Two acromegaly phase 2 trials that incorporated the information and conclusions from the Phase 1 trial have recently been completed: ACROBAT EDGE, which evaluated the safety and efficacy of paltusotine in acromegaly patients whose IGF-1 concentrations were reduced but did not achieve normalization by octreotide or lanreotide depots (NCT0389656), and ACROBAT EVOLVE, which evaluated the safety and efficacy of paltusotine in acromegaly patients whose IGF-1 concentrations were reduced and achieved normalization by octreotide or lanreotide (NCT03792555) [38, 39]. Full results from these studies will be reported elsewhere. Similarly, future clinical trials in carcinoid syndrome and neuroendocrine tumors will be informed by the results of the current healthy volunteer study.

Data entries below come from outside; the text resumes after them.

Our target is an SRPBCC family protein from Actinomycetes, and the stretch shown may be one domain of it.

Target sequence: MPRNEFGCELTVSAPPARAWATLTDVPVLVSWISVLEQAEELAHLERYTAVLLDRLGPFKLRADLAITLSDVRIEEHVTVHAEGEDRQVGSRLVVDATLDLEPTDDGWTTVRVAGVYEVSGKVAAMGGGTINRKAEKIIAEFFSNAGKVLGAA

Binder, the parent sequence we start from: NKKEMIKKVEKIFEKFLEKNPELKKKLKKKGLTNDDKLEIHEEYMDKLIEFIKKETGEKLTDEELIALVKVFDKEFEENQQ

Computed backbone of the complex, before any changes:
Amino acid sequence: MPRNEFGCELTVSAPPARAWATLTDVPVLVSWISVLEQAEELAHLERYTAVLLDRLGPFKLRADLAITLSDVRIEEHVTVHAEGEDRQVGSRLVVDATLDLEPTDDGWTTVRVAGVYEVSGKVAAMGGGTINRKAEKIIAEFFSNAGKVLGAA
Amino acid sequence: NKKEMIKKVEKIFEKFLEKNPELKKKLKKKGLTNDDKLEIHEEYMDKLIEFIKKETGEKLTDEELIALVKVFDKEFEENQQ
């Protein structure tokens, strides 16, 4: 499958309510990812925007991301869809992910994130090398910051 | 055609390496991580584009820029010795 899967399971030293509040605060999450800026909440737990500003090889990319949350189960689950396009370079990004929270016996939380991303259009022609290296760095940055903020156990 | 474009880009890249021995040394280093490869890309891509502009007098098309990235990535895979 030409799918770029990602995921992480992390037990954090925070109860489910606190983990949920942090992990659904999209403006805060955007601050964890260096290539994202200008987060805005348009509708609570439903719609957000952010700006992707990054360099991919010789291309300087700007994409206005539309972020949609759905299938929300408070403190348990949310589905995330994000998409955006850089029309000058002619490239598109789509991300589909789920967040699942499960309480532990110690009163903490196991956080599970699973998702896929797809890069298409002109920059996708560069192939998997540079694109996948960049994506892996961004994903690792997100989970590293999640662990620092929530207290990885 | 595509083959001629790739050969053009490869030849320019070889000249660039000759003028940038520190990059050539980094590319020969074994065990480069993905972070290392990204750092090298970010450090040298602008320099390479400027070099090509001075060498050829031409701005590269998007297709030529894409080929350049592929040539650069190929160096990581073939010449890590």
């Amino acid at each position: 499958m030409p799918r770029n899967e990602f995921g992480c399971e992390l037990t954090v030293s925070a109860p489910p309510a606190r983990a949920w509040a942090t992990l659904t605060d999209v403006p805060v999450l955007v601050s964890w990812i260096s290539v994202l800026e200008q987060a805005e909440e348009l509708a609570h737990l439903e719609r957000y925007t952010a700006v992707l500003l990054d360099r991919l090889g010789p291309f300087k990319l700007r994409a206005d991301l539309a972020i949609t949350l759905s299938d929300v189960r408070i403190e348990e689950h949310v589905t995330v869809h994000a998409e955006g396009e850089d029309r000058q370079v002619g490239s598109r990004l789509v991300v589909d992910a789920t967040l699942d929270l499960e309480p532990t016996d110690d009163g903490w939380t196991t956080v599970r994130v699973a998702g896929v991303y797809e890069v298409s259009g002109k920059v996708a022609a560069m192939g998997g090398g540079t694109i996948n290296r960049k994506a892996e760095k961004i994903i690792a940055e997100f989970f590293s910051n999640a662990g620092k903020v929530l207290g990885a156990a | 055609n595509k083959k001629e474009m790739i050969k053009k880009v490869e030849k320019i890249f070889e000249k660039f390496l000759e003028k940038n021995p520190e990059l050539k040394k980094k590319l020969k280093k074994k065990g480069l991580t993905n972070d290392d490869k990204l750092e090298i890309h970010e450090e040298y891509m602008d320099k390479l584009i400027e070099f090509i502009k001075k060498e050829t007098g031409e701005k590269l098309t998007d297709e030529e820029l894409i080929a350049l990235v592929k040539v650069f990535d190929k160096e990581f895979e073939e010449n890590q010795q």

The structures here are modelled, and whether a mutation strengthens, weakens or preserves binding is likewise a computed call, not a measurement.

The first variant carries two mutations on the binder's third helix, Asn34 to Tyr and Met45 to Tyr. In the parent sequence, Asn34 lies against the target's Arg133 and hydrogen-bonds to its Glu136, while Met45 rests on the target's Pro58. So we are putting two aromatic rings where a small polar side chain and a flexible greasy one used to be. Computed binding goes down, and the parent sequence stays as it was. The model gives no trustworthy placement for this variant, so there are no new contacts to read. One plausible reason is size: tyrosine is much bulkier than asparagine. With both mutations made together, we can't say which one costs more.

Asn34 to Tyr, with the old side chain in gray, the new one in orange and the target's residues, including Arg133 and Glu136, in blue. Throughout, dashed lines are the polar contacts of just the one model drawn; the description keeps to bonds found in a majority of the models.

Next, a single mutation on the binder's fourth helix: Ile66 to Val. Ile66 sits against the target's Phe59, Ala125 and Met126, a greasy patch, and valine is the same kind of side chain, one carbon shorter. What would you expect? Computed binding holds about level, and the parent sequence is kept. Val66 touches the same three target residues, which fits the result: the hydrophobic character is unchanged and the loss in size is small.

Peptide, parenterally administered drugs are available for several validated therapeutic targets for treating endocrine diseases. Medicinal chemistry combined with understanding of drug-like properties necessary to make an orally bioavailable small molecule enables rapid discovery and development of therapeutics that can replace inconvenient parenteral therapies. For example, discovery and development of elagolix for the treatment of endometriosis and uterine fibroids and that of several angiotensin II receptor blockers have used similar approaches [40,41,42]. The demonstration of GH and IGF-1 suppression in healthy volunteers by the orally bioavailable small molecule drug paltusotine is another example of an efficient drug discovery and development platform.

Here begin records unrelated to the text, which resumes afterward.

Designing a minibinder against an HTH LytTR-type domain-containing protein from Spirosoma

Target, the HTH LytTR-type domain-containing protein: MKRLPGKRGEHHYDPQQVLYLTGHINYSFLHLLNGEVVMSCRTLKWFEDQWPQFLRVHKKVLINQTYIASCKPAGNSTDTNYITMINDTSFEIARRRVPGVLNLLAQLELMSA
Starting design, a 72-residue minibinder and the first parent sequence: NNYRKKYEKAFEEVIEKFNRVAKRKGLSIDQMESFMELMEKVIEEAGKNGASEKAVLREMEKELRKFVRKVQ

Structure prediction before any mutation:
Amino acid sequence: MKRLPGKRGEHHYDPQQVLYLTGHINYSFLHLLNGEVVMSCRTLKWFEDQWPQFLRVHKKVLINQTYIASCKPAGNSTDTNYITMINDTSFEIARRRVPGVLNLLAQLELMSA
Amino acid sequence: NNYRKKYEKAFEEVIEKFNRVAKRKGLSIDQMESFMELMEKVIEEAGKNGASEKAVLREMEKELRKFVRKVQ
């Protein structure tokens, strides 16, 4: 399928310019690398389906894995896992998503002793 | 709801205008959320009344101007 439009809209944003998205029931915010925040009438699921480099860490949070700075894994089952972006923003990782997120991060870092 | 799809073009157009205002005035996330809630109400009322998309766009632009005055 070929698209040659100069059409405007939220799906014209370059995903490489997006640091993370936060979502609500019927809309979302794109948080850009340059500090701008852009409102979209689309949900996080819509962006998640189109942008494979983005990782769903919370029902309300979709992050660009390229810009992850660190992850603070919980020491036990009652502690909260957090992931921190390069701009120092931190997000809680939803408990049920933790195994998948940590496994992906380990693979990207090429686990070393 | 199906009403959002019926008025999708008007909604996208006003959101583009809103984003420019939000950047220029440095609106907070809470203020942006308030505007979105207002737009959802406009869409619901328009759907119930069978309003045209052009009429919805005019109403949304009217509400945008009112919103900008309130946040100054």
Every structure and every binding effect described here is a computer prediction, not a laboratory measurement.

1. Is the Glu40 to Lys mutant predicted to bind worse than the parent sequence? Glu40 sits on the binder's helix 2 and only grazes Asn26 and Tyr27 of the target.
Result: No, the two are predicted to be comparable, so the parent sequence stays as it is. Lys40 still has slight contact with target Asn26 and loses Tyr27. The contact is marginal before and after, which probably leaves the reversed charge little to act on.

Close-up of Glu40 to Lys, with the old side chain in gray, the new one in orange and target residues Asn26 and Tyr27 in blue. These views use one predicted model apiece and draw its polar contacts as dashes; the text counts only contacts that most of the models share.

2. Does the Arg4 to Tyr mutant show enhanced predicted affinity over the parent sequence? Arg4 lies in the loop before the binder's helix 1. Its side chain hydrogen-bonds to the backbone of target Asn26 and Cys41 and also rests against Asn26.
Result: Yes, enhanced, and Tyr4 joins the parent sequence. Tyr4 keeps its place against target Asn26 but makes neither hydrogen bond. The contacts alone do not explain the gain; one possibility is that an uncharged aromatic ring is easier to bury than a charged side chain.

Although we attempted to enroll both male and female participants, all participants were men, the great majority of whom were under 30 years of age.


Data from this phase 1 clinical trial in healthy volunteers demonstrate that paltusotine is generally safe and well tolerated. Robust reduction of stimulated GH and IGF-1 was observed with maximal suppression at 10 mg daily, and similar in magnitude to that observed in healthy volunteers receiving currently approved peptide somatostatin analogs. The sustained suppression of IGF-1 observed after repeated daily dosing of paltusotine combined with an approximate t1/2 of 1 to 2 days supports a once-daily oral dosing strategy. Collectively, the pharmacokinetic profile, GH and IGF-1 suppression, and safety data support further clinical development of paltusotine in patients with acromegaly and neuroendocrine tumors.